AT&T plans to spend the money to improve cell towers it already has in place for its mobile phone customers. The company admitted it will rely on existing infrastructure and won’t lay a single new strand of fiber optics. Instead, wireless broadband customers will share space with AT&T’s existing mobile customers on AT&T’s backhaul network.

“Because of the wireless aspect of it and the greater ability to deliver that last-mile connection, it does help to overcome any obstacles that may be in the cost equation,” Hayes said. “This initial build, with it being infrastructure that we have in place with these towers, that comes from years of investment.”

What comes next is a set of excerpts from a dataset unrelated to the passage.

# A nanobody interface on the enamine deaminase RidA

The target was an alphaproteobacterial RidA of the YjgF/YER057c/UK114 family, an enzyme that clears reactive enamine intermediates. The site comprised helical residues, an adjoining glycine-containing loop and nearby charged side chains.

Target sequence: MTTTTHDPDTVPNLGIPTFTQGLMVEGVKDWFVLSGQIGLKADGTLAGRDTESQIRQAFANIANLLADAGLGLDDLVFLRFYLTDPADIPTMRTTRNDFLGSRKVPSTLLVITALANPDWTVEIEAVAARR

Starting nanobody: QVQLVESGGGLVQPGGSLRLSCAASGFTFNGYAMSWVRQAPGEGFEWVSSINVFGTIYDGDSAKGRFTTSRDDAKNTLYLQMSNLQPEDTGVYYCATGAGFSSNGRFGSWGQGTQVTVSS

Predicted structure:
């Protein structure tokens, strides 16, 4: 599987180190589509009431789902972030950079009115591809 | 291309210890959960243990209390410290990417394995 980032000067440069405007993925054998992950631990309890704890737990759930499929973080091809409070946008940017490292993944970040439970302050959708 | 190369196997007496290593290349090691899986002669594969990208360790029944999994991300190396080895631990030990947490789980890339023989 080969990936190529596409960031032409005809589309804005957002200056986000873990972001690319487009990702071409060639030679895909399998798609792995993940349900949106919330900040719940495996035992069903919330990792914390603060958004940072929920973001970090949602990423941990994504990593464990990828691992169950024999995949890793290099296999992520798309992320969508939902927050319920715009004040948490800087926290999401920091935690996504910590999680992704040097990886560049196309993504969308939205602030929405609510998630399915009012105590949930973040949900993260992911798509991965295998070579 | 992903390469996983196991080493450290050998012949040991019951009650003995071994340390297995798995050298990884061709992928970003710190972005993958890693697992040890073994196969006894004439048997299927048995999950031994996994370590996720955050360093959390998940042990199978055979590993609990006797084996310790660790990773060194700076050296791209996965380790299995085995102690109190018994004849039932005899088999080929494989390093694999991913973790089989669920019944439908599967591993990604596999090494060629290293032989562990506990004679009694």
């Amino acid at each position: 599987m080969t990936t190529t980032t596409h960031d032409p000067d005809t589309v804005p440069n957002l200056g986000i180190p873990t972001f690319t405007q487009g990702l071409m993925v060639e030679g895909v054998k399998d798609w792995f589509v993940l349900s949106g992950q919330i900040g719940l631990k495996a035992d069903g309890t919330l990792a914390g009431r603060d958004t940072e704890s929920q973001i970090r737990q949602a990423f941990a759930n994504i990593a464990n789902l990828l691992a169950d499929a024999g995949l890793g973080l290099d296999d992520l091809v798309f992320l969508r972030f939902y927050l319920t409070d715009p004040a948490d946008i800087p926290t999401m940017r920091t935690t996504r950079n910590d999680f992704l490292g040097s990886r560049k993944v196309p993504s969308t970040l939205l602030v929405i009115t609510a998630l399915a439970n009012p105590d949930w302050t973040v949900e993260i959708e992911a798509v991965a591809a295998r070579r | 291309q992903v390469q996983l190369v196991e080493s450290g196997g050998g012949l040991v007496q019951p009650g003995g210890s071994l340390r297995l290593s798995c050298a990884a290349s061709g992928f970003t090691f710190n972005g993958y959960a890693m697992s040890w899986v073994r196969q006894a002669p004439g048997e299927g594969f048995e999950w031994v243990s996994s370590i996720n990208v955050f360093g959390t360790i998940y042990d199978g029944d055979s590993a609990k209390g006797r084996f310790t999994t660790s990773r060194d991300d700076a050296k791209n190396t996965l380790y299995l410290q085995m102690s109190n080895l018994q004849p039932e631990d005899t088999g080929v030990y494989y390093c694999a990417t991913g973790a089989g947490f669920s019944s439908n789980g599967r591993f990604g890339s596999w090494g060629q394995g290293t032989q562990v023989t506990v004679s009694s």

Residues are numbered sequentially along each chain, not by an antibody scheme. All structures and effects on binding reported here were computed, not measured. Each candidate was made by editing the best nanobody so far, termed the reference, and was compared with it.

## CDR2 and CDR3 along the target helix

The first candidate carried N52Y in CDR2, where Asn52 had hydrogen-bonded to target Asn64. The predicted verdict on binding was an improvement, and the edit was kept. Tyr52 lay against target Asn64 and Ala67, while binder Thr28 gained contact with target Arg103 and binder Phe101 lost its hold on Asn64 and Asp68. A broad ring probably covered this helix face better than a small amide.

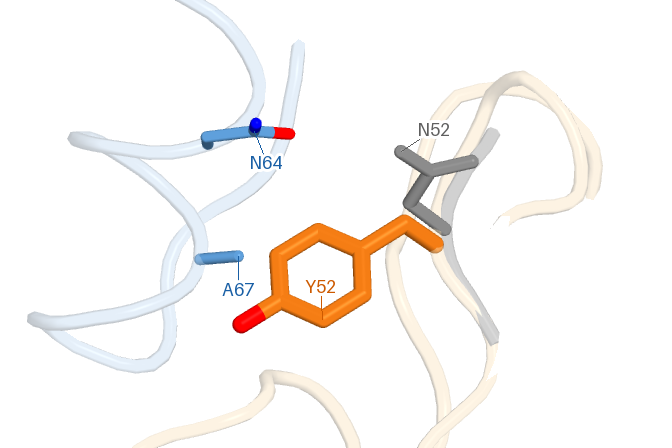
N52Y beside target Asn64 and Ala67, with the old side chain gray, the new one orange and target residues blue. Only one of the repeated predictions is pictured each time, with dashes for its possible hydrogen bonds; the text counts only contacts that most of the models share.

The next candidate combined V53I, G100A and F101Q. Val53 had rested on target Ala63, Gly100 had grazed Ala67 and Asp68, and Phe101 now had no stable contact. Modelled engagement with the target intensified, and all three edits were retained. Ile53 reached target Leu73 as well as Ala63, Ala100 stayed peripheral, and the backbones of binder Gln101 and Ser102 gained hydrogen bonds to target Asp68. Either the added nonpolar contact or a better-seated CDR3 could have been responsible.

AT&T will also be able to promote its own products and offer customers discounts and free installation when they agree to sign up for other AT&T services. Hayes said the service will cost $60 a month for everyone else, along with a one-time installation fee of $99.

“Because of the wireless aspect of it and the greater ability to deliver that last-mile connection, it does help to overcome any obstacles that may be in the cost equation,” spokesman Daniel Hayes told The Post and Courier. “This initial build, with it being infrastructure that we have in place with these towers, that comes from years of investment.”

AT&T is treating the fixed wireless program, which offers up to 10Mbps service, as an alternative to wiring fiber optics in outer suburban and rural areas.

With taxpayer/ratepayer dollars financing a significant part of the cost, AT&T will have a de facto monopoly in its rural service areas where it has traditionally declined to offer or maintain DSL service or consider fiber optic upgrades, leaving these areas without broadband service until the subsidy program began.